Was sind häufige Fehler bei der Erbsensuppe?

Der häufigste Fehler ist das Einweichen zu überspringen – die Erbsen garen dann ungleichmäßig und bleiben teilweise hart. Ebenso problematisch: zu früh salzen (die Erbsen werden dann langsamer weich) und zu hohe Hitze (die Suppe brennt leicht am Boden an). Außerdem sollte das Kasseler erst herausgenommen werden, bevor die Suppe weiter eingedickt wird – sonst zerfällt es zu stark.

Wie kann man Erbsensuppe würzen?

Die klassische Würzung besteht aus Majoran, Lorbeerblatt, Salz und Pfeffer. Wer mehr Tiefe möchte, ergänzt mit einer Prise geräuchertem Paprikapulver. Frischer Thymian oder Liebstöckel passen ebenfalls gut. Zum Abschmecken am Ende eignen sich ein Spritzer Zitronensaft oder ein Teelöffel Weißweinessig – das hebt die anderen Aromen an.

Kann man Erbsensuppe auf Vorrat kochen?

Ja, Erbsensuppe lässt sich hervorragend auf Vorrat kochen.

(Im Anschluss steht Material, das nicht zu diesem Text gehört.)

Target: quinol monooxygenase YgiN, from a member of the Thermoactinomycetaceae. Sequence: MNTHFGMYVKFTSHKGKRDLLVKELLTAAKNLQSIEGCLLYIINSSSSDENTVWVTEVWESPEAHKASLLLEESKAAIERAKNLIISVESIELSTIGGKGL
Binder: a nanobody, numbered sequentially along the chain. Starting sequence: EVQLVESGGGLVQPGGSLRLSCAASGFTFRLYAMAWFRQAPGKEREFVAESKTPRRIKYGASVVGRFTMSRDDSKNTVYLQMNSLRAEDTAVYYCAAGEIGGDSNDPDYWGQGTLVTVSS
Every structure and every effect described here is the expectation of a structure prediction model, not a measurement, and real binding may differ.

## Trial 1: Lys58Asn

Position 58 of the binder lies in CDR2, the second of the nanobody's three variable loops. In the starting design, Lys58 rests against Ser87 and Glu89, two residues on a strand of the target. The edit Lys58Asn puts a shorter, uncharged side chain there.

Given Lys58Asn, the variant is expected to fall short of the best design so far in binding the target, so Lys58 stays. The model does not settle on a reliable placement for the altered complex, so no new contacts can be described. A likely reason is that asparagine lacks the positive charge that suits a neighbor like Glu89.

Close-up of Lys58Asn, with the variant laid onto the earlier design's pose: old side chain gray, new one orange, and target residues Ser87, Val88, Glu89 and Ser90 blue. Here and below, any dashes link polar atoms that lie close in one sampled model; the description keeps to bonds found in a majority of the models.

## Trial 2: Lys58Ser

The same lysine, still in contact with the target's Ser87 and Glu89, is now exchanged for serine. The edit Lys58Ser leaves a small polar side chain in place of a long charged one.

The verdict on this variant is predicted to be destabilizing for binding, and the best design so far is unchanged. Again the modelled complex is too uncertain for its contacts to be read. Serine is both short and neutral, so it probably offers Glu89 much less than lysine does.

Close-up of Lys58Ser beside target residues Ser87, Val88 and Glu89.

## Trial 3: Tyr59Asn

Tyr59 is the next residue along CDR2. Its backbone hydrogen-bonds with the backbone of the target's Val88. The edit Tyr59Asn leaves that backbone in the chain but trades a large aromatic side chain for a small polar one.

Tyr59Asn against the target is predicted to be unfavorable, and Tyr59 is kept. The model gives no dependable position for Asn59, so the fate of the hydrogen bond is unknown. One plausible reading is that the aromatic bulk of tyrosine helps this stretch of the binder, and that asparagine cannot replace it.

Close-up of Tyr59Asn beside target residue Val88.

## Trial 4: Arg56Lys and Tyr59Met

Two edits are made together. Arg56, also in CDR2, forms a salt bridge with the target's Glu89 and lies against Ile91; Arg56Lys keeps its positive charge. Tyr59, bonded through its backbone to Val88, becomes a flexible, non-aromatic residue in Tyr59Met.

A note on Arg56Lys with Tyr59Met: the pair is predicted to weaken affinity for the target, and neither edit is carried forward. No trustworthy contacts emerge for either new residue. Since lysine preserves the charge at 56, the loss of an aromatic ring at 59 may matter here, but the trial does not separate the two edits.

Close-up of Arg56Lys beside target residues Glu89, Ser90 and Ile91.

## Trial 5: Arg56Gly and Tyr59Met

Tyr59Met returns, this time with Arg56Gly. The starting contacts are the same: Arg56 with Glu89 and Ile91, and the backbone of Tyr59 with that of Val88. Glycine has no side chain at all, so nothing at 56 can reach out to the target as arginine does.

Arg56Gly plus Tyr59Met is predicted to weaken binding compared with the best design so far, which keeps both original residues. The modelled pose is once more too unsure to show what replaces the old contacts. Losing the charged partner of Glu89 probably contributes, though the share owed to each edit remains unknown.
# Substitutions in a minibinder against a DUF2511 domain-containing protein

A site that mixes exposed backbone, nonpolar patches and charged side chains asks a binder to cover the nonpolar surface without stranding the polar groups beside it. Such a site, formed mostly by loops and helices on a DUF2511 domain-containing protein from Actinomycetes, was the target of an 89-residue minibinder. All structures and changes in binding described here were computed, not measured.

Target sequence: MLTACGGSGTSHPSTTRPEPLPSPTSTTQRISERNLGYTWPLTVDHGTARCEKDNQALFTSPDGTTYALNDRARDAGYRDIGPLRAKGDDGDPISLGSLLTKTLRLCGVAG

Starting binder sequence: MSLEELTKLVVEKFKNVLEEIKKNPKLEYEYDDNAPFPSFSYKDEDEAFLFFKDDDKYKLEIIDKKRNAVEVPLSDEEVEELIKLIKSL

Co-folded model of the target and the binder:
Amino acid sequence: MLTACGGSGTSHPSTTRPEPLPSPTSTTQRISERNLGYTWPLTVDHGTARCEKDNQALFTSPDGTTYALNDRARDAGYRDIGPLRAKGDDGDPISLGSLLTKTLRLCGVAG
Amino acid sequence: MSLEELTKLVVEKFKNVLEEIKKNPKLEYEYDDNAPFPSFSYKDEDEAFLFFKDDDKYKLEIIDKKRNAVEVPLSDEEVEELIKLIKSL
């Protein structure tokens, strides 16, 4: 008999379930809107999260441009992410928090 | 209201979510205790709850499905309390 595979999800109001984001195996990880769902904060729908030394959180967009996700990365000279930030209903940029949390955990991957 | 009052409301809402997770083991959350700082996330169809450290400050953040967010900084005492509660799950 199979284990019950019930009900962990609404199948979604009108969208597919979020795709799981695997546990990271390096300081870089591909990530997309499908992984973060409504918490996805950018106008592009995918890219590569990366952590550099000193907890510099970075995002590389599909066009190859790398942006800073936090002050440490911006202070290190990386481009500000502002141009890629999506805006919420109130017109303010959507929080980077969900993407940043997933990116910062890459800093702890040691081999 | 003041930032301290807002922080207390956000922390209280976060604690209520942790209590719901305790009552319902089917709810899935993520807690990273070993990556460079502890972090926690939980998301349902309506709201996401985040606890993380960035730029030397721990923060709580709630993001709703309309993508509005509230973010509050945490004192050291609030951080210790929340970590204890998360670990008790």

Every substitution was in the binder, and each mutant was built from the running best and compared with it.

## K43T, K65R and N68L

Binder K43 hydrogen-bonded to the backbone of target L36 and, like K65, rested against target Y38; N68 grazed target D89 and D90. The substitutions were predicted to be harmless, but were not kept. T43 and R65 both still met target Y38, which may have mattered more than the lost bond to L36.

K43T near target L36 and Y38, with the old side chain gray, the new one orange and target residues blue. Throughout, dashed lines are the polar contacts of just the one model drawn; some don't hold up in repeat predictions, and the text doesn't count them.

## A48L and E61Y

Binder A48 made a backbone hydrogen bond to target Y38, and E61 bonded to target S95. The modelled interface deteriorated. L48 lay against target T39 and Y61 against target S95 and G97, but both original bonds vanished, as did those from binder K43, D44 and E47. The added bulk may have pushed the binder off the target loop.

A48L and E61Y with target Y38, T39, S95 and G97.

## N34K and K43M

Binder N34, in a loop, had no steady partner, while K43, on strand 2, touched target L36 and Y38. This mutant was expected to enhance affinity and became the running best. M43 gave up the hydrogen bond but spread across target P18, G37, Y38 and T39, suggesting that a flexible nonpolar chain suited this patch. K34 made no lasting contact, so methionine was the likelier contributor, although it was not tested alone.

Im Kühlschrank hält sie sich 3–4 Tage, eingefroren bis zu 3 Monate. Da die Suppe beim Abkühlen stark nachdickt, beim Aufwärmen einfach etwas Wasser oder Brühe zugeben und bei niedriger Hitze rühren, bis die gewünschte Konsistenz erreicht ist.

Kann Erbsensuppe auch ohne Fleisch gemacht werden?

Ja, eine vegetarische Erbsensuppe funktioniert gut. Das Fleisch einfach weglassen und die Brühe durch eine kräftige Gemüsebrühe ersetzen. Um den fehlenden Rauchgeschmack auszugleichen, eignen sich geräuchertes Paprikapulver, ein Schuss Sojasauce oder Räuchertofu in Würfeln. Das Ergebnis ist leichter, aber genauso sättigend.

Wie lange müssen Schälerbsen eingeweicht werden?

Grüne Schälerbsen sollten mindestens 8 Stunden eingeweicht werden, am besten über Nacht. Schnellmethode: Erbsen in kaltem Wasser aufkochen, eine Minute sprudeln lassen, Herd ausschalten und eine Stunde quellen lassen. Danach abgießen und wie gewohnt weiterkochen. Die Kochzeit verkürzt sich so auf etwa 40 Minuten.